• _Your goal_:
Which lines in the records below contain the word "design"? Return each of them.

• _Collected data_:
-*-
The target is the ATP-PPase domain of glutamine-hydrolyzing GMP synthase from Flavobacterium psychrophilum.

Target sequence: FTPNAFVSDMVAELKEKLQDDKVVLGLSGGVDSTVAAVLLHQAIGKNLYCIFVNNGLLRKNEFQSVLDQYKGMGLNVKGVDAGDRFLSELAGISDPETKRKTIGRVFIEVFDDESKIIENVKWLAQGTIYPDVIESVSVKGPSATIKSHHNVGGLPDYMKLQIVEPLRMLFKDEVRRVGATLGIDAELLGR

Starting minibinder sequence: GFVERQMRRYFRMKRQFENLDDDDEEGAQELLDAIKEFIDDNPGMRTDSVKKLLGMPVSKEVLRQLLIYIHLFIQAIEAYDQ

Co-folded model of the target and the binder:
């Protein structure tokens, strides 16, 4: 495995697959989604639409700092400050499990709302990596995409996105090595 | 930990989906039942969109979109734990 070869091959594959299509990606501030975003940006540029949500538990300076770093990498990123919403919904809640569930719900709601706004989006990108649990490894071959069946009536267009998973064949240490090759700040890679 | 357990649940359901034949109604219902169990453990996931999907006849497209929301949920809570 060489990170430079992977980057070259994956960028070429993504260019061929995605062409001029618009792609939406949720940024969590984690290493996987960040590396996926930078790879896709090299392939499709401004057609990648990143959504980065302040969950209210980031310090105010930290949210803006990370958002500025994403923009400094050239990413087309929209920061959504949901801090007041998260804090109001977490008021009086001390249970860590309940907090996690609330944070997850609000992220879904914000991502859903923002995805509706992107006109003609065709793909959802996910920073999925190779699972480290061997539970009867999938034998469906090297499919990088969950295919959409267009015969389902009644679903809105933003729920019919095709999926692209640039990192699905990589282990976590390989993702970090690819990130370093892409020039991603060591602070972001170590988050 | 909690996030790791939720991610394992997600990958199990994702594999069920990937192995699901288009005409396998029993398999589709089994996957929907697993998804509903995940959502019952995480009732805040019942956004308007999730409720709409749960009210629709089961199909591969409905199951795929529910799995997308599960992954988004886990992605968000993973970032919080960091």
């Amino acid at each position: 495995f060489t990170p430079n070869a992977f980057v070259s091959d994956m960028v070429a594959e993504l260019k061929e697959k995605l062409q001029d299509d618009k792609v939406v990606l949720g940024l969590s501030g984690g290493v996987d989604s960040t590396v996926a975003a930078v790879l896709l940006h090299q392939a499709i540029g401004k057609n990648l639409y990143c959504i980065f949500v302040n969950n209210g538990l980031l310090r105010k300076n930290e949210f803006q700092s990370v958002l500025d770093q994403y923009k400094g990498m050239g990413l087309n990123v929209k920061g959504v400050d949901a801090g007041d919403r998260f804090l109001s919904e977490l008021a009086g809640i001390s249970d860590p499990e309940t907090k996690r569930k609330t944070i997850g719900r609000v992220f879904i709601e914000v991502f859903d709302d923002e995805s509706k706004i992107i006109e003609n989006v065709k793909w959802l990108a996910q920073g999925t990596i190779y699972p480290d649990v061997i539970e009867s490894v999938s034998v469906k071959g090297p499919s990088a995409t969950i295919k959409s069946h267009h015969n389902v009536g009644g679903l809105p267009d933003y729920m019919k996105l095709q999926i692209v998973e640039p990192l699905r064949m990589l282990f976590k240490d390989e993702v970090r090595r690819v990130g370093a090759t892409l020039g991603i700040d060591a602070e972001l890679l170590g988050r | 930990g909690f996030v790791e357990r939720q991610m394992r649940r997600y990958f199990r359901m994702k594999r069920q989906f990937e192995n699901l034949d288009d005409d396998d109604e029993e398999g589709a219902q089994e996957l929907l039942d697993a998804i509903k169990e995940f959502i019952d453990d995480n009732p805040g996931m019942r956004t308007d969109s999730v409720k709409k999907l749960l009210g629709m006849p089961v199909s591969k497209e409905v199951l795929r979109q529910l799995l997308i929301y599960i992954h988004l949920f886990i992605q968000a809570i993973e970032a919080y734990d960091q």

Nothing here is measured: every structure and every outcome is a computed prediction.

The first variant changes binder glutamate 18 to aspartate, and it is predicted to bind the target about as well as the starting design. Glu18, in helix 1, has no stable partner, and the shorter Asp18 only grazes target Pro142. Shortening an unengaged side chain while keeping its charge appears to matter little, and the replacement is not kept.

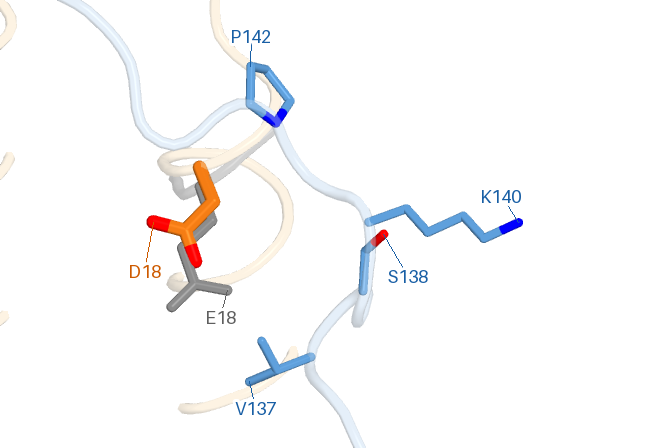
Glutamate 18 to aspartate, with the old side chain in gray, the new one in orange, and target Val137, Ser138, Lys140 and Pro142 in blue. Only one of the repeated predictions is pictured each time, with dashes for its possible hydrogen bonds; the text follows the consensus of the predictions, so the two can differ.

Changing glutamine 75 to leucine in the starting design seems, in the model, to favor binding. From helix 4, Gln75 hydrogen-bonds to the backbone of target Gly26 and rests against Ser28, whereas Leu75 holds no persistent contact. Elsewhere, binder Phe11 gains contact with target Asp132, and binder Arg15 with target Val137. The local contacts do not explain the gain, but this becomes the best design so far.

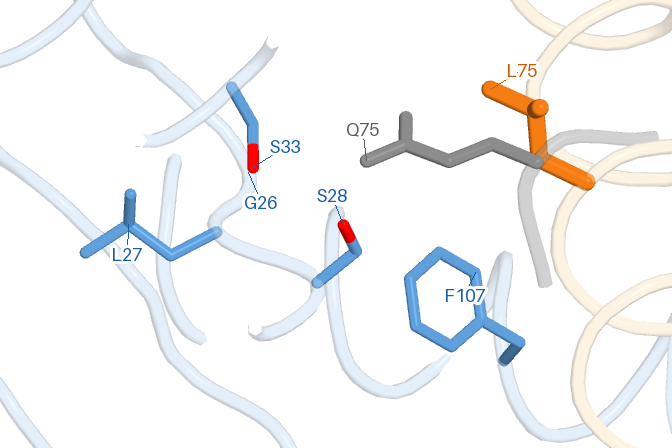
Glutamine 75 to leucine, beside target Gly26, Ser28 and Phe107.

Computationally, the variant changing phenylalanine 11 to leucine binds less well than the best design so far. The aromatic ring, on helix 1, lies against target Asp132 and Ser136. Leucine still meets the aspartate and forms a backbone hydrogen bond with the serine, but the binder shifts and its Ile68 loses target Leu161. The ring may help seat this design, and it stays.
-*-
• _Final answer_:
The first variant changes binder glutamate 18 to aspartate, and it is predicted to bind the target about as well as the starting design. Glu18, in helix 1, has no stable partner, and the shorter Asp18 only grazes target Pro142. Shortening an unengaged side chain while keeping its charge appears to matter little, and the replacement is not kept.
Changing glutamine 75 to leucine in the starting design seems, in the model, to favor binding. From helix 4, Gln75 hydrogen-bonds to the backbone of target Gly26 and rests against Ser28, whereas Leu75 holds no persistent contact. Elsewhere, binder Phe11 gains contact with target Asp132, and binder Arg15 with target Val137. The local contacts do not explain the gain, but this becomes the best design so far.
Computationally, the variant changing phenylalanine 11 to leucine binds less well than the best design so far. The aromatic ring, on helix 1, lies against target Asp132 and Ser136. Leucine still meets the aspartate and forms a backbone hydrogen bond with the serine, but the binder shifts and its Ile68 loses target Leu161. The ring may help seat this design, and it stays.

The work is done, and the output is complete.